Cron jobs and uptime monitoring belong together
When a scheduled job fails, the first question is always the same: is the scheduler broken, or is the endpoint down? Without uptime monitoring, you spend the first five minutes of every incident answering that question manually — curling the URL, checking logs, asking teammates.
That's why we built uptime monitoring into Tickstem alongside cron scheduling. One dashboard, one API key, one alert when something goes wrong — and you already know which half of the system is responsible.
How it works
You register a monitor with a URL and a check interval. Tickstem sends an HTTP GET to that URL on the interval you specify — every 60 seconds on Starter, every 30 seconds on Pro and Business. If the endpoint returns a 2xx or 3xx, the check is recorded as up. Anything else — 4xx, 5xx, connection timeout, DNS failure — is recorded as down.

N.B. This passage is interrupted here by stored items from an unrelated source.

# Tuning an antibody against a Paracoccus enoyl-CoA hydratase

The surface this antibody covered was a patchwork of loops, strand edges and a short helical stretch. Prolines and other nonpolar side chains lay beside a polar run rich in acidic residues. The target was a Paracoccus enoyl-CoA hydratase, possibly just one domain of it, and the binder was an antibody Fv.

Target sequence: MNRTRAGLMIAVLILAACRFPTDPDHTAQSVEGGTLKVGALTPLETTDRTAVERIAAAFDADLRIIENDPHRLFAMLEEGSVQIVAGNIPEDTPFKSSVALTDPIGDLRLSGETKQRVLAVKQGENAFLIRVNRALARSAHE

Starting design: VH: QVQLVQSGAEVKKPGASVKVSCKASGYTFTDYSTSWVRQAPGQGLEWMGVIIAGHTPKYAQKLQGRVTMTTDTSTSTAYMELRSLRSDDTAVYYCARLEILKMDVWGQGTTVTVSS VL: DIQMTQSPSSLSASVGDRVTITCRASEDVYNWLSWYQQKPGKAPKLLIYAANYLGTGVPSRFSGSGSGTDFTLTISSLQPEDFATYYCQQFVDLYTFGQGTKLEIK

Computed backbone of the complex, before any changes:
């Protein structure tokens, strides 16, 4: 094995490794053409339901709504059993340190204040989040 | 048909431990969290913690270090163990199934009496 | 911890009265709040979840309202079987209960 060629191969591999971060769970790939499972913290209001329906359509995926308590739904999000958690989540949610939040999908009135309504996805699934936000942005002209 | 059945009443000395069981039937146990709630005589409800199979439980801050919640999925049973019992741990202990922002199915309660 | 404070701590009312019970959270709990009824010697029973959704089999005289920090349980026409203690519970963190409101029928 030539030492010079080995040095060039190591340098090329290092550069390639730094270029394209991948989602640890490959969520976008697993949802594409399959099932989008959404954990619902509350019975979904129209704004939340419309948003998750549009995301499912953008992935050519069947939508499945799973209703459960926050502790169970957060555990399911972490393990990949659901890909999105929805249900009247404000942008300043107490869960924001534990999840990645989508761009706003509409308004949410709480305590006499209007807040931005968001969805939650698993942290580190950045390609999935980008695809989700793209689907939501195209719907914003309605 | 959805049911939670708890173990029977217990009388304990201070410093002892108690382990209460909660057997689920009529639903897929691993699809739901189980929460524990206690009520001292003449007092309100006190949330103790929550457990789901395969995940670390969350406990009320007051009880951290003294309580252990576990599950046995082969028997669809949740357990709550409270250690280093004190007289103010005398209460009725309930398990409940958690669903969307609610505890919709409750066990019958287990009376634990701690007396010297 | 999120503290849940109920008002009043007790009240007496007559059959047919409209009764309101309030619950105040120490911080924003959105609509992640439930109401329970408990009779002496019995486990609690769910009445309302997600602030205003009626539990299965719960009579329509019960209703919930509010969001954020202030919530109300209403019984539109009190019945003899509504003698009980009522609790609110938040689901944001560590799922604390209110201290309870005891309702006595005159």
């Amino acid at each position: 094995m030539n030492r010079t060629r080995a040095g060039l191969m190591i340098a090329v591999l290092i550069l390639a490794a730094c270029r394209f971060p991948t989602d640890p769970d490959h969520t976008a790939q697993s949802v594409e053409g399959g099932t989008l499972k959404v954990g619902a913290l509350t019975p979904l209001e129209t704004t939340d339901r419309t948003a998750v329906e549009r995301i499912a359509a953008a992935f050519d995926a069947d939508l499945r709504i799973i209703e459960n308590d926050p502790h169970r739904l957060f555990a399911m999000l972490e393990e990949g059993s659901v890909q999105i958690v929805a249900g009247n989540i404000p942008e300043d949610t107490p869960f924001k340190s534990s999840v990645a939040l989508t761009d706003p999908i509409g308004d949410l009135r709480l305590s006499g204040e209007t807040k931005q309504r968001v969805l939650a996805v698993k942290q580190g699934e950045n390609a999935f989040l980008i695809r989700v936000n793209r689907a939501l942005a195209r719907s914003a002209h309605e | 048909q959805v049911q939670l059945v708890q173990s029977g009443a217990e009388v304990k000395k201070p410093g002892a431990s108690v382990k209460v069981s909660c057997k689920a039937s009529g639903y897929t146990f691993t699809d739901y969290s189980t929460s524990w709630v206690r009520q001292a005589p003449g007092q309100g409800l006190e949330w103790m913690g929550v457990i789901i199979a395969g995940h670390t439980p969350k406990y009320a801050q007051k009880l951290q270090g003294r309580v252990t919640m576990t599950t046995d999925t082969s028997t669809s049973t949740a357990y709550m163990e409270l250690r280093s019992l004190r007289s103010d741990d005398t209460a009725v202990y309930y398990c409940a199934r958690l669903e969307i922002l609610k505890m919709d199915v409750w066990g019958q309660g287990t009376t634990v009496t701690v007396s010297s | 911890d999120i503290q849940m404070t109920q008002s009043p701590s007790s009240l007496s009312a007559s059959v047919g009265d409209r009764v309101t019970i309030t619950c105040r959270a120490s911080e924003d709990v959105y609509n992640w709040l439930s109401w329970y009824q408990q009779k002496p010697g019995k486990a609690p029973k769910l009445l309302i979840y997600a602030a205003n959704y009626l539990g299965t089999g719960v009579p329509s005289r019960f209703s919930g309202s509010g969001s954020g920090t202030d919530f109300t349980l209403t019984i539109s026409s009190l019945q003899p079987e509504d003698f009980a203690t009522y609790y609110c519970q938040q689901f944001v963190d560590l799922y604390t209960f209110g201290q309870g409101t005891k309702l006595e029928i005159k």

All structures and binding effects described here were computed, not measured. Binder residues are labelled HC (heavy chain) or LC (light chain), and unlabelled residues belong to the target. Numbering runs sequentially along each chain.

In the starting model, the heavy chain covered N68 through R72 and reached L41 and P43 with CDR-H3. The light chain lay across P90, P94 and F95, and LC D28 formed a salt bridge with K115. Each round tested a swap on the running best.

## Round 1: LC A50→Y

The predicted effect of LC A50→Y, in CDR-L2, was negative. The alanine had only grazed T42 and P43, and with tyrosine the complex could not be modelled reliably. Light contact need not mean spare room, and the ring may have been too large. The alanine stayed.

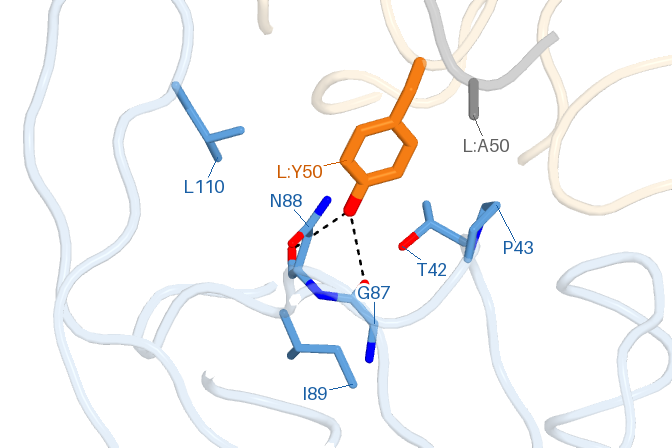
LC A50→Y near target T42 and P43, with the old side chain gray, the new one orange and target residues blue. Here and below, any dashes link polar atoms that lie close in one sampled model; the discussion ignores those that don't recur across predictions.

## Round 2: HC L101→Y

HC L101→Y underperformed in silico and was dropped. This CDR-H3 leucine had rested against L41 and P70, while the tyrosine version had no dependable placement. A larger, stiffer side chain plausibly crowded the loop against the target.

After two consecutive failures, the monitor flips to failing status and
sends you an email. When it recovers, you get a recovery notification. Simple, no configuration
beyond an email address.
Setting up a monitor
From the dashboard, click Monitors → New monitor. Or via the API:
curl -X POST https://api.tickstem.dev/v1/monitors \
-H "Authorization: Bearer $TICKSTEM_API_KEY" \
-H "Content-Type: application/json" \
-d '{
"name": "Production API",
"url": "https://api.yourapp.com/health",
"interval_secs": 60,
"timeout_secs": 10
}'
Or with the Node.js SDK:
import { UptimeClient } from "@tickstem/uptime"

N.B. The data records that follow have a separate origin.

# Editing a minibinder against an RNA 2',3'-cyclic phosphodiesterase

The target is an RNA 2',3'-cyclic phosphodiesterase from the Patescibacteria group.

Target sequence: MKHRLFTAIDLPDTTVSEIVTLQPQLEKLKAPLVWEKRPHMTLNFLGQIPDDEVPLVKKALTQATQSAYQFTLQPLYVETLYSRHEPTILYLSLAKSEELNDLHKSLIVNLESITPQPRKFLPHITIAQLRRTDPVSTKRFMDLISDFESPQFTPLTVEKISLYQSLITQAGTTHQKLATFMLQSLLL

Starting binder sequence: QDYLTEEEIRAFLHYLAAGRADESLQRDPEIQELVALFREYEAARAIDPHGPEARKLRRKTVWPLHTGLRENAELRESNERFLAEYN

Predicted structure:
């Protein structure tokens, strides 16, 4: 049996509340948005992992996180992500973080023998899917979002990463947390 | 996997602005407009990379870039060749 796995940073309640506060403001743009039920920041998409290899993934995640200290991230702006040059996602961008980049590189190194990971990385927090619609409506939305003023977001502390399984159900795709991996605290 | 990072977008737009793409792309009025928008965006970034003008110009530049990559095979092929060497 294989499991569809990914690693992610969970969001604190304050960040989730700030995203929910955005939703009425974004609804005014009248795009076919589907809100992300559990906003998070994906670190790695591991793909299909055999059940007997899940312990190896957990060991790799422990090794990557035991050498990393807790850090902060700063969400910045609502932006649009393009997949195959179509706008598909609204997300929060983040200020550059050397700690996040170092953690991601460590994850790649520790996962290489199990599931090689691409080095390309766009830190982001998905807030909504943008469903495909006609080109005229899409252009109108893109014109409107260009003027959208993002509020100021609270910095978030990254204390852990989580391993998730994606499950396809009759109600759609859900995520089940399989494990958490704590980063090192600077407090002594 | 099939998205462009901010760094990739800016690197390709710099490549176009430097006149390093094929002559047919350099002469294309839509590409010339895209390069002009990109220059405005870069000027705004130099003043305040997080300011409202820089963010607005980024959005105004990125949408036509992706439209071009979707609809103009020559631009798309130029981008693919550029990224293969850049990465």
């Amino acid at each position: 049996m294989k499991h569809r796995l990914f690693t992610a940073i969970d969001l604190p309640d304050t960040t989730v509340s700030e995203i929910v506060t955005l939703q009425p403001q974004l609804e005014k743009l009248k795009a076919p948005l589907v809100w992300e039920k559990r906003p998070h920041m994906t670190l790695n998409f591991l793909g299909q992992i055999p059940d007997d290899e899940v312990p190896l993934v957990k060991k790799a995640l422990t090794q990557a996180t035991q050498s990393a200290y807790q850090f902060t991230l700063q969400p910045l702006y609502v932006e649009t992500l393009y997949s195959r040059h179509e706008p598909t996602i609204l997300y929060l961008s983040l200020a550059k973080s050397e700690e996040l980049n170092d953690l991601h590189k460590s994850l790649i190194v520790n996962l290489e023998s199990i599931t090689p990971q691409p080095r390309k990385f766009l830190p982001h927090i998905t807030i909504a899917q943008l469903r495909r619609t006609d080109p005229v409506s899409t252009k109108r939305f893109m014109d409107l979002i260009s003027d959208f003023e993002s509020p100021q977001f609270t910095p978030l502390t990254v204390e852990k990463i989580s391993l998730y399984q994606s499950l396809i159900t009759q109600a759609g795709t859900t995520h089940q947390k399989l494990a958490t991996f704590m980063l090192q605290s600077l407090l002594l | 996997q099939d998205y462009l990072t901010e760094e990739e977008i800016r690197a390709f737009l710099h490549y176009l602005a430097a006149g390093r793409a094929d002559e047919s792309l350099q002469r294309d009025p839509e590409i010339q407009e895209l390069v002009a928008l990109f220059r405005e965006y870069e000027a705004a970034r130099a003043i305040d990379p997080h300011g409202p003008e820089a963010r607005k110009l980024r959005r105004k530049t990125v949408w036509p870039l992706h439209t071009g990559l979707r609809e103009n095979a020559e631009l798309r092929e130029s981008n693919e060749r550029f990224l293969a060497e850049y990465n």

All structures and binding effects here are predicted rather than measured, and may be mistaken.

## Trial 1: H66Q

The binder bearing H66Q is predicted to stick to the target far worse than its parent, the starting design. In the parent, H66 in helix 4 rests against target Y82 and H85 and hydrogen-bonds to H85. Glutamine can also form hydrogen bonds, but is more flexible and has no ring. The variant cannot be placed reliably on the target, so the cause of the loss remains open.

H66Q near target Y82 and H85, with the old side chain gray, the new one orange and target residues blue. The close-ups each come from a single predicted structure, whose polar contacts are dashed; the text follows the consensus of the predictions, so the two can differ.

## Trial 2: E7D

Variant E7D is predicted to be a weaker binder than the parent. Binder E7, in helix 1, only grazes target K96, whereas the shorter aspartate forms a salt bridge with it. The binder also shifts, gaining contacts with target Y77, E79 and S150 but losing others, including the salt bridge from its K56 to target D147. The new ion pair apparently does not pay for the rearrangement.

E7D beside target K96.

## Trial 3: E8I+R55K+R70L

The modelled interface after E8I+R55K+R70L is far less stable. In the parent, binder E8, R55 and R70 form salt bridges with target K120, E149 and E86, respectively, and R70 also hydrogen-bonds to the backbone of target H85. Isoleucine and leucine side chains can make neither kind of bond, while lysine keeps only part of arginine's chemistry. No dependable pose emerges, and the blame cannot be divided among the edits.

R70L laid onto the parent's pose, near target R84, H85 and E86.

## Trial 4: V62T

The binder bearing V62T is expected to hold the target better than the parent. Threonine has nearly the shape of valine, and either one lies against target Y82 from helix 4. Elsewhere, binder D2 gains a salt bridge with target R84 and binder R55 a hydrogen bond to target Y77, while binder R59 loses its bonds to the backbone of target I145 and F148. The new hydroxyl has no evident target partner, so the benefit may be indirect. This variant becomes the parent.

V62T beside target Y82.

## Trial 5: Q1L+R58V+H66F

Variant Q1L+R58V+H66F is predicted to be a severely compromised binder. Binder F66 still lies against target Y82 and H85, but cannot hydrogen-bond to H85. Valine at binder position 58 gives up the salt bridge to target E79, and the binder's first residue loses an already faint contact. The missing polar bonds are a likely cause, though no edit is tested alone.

const uptime = new UptimeClient(process.env.TICKSTEM_API_KEY)
const monitor = await uptime.create({
name: "Production API",
url: "https://api.yourapp.com/health",
interval_secs: 60,
})
console.log(monitor.id) // use this to query checks later
Checking recent results
const checks = await uptime.checks(monitor.id)

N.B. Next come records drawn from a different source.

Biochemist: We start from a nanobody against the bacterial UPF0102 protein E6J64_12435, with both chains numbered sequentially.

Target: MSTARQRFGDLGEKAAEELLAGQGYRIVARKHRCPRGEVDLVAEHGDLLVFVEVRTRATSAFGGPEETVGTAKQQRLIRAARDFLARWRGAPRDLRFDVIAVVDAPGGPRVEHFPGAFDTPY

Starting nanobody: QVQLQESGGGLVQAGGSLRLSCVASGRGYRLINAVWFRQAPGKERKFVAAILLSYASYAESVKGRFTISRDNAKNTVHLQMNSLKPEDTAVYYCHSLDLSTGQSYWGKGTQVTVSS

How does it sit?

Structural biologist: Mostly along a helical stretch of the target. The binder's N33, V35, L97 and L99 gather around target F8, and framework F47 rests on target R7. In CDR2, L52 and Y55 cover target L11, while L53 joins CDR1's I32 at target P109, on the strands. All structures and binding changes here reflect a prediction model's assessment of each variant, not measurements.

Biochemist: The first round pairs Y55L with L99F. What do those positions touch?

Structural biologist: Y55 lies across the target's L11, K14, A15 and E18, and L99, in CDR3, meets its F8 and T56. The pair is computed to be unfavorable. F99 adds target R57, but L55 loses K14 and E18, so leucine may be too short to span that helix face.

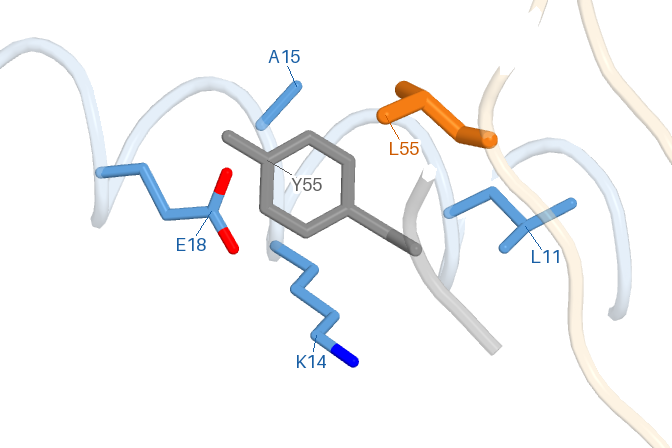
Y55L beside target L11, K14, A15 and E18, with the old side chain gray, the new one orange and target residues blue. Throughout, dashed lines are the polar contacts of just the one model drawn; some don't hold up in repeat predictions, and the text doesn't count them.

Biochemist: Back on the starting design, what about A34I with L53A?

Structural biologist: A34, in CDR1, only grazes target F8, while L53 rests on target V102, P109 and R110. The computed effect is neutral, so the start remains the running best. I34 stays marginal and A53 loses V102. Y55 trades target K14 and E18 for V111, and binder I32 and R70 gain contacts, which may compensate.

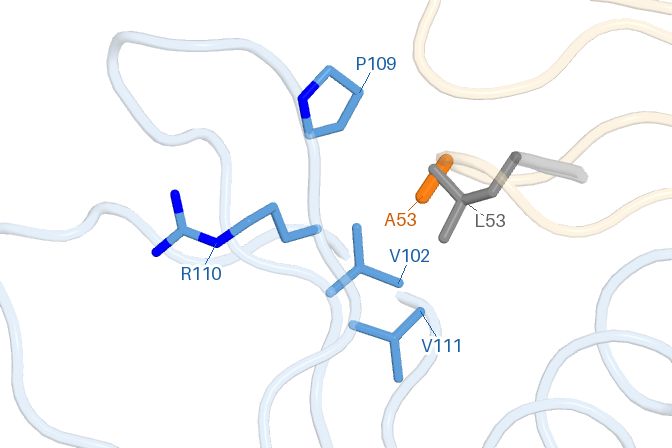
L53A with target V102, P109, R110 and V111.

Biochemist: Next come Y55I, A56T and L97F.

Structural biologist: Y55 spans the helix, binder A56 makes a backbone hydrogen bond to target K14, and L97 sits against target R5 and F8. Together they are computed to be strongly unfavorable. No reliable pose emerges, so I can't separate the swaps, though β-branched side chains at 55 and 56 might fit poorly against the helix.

for (const check of checks) {
console.log(check.status, check.duration_ms + "ms", check.checked_at)
}
Each check records the HTTP status code, response time in milliseconds, and any error message.
The full history is available in the dashboard or via GET /v1/monitors/{id}/checks.
The cron + uptime connection
The real value isn't having uptime monitoring — it's having it in the same place as your cron jobs. Consider the common failure scenario:
- Your daily report job fires at 06:00
- The job is marked as failed in the execution history
- You get a failure alert from Tickstem
Without uptime monitoring, you open your logs, try to figure out if the scheduler reached your endpoint, check if the server was down. With a monitor on the same endpoint, you open Tickstem and see immediately: the monitor was already failing at 05:58. The server was down. The cron scheduler did its job — the endpoint didn't.
A good rule of thumb: every endpoint your cron jobs call should have a monitor. Not because something will definitely go wrong, but because when it does, you want the answer in the same place as the alert.
Plan limits
The Free plan supports up to 5 monitors with a minimum 5-minute check interval. Starter gets 20 monitors at 1-minute intervals. Pro and Business get 100+ monitors at 30-second intervals. All plans send email alerts with no extra configuration.
Uptime monitoring is available now in the Tickstem dashboard. The API and SDKs are live — Go SDK coming soon.